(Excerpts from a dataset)
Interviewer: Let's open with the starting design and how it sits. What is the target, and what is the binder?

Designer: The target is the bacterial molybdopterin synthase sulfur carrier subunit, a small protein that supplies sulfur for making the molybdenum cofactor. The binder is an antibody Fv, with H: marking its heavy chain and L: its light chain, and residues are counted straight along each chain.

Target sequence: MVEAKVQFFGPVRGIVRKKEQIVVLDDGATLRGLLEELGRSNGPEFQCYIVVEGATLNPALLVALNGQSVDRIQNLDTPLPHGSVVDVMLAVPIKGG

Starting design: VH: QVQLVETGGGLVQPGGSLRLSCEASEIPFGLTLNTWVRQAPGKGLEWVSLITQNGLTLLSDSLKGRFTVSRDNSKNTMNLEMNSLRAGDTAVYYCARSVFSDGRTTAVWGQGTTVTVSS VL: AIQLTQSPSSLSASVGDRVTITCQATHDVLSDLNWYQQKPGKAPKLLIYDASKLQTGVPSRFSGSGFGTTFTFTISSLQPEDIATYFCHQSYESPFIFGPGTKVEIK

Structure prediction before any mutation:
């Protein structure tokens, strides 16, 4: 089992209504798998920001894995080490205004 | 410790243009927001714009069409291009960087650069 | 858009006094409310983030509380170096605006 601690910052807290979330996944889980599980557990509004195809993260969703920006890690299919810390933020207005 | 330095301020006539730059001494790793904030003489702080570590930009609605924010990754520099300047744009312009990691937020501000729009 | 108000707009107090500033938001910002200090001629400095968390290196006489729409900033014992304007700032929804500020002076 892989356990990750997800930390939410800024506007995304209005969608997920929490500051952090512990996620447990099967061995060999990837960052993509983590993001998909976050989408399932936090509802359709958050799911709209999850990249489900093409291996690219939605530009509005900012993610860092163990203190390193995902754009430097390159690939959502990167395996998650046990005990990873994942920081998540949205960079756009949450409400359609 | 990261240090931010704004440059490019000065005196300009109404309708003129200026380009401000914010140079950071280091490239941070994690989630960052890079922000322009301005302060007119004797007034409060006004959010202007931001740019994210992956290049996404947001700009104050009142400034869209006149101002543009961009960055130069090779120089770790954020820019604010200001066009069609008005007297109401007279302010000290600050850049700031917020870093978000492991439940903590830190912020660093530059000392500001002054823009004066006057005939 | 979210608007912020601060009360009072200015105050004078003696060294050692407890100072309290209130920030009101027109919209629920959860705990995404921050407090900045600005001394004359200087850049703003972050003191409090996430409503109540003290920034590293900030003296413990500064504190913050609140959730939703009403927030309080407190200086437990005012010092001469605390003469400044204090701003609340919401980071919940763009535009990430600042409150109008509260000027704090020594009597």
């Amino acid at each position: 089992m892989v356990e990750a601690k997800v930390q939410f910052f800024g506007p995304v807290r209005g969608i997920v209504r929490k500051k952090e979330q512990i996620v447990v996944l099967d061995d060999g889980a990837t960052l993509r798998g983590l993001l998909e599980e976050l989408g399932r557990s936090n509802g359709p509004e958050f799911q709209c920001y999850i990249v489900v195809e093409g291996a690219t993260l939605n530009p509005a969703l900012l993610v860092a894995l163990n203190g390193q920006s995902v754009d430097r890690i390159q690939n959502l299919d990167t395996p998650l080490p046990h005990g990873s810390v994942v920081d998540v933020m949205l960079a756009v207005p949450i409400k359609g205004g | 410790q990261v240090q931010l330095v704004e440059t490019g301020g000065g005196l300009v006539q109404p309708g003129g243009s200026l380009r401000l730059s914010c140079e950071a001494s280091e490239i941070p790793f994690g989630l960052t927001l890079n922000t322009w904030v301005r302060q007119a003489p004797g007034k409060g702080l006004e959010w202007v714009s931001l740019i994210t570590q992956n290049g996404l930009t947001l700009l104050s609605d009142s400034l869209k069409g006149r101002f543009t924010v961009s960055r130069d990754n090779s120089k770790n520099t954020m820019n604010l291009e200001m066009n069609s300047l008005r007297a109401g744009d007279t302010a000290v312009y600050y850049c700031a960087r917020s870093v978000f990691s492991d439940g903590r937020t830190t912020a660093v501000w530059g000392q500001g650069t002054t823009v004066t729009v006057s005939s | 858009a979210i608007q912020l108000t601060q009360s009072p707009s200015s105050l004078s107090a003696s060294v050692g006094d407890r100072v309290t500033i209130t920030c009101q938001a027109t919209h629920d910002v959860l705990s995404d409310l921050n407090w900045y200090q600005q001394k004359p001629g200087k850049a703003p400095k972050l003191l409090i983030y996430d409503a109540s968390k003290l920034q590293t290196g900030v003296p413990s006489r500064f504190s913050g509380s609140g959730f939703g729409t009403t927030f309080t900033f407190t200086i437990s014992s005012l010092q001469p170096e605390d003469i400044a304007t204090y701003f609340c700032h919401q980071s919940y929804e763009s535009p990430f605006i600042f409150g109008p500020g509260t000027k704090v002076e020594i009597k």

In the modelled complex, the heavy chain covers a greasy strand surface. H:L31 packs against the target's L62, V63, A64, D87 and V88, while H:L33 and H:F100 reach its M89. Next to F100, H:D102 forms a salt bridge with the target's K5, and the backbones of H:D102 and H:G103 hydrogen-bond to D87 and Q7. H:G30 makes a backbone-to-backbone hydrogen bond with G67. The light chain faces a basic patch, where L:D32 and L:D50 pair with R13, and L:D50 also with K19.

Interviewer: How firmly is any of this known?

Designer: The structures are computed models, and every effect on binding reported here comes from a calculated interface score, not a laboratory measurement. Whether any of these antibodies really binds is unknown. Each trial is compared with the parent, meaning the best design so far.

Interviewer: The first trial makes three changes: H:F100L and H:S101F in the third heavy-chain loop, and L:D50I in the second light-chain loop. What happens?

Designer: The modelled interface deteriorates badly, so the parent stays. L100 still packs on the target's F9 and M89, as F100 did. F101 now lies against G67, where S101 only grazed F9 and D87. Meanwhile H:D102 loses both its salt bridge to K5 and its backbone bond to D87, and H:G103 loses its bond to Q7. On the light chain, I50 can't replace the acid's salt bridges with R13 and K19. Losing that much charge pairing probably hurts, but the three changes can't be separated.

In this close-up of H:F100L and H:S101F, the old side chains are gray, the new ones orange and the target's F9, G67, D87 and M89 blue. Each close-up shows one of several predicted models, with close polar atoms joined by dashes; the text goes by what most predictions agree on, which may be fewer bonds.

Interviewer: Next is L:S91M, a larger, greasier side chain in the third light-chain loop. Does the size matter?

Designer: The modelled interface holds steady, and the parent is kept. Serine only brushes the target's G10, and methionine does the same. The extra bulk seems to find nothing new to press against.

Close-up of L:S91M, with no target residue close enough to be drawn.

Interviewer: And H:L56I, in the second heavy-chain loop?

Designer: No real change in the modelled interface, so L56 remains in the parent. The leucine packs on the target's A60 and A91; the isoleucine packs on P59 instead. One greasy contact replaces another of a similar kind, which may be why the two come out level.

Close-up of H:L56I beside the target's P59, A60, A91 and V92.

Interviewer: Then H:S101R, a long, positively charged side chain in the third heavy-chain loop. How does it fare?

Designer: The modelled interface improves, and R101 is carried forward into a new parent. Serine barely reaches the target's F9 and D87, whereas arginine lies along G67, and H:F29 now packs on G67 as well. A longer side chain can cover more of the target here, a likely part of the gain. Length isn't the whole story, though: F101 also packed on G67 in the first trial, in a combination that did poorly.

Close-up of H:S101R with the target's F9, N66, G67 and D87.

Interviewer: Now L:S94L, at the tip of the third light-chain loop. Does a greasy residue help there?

#### Task brief:
Above are the records; from them, give again exactly the lines from the one containing "Interviewer: How firmly is any of this known?" to the one containing "Interviewer: The first", both lines included, and nothing more.

#### Task response:
Interviewer: How firmly is any of this known?

Designer: The structures are computed models, and every effect on binding reported here comes from a calculated interface score, not a laboratory measurement. Whether any of these antibodies really binds is unknown. Each trial is compared with the parent, meaning the best design so far.

Interviewer: The first trial makes three changes: H:F100L and H:S101F in the third heavy-chain loop, and L:D50I in the second light-chain loop. What happens?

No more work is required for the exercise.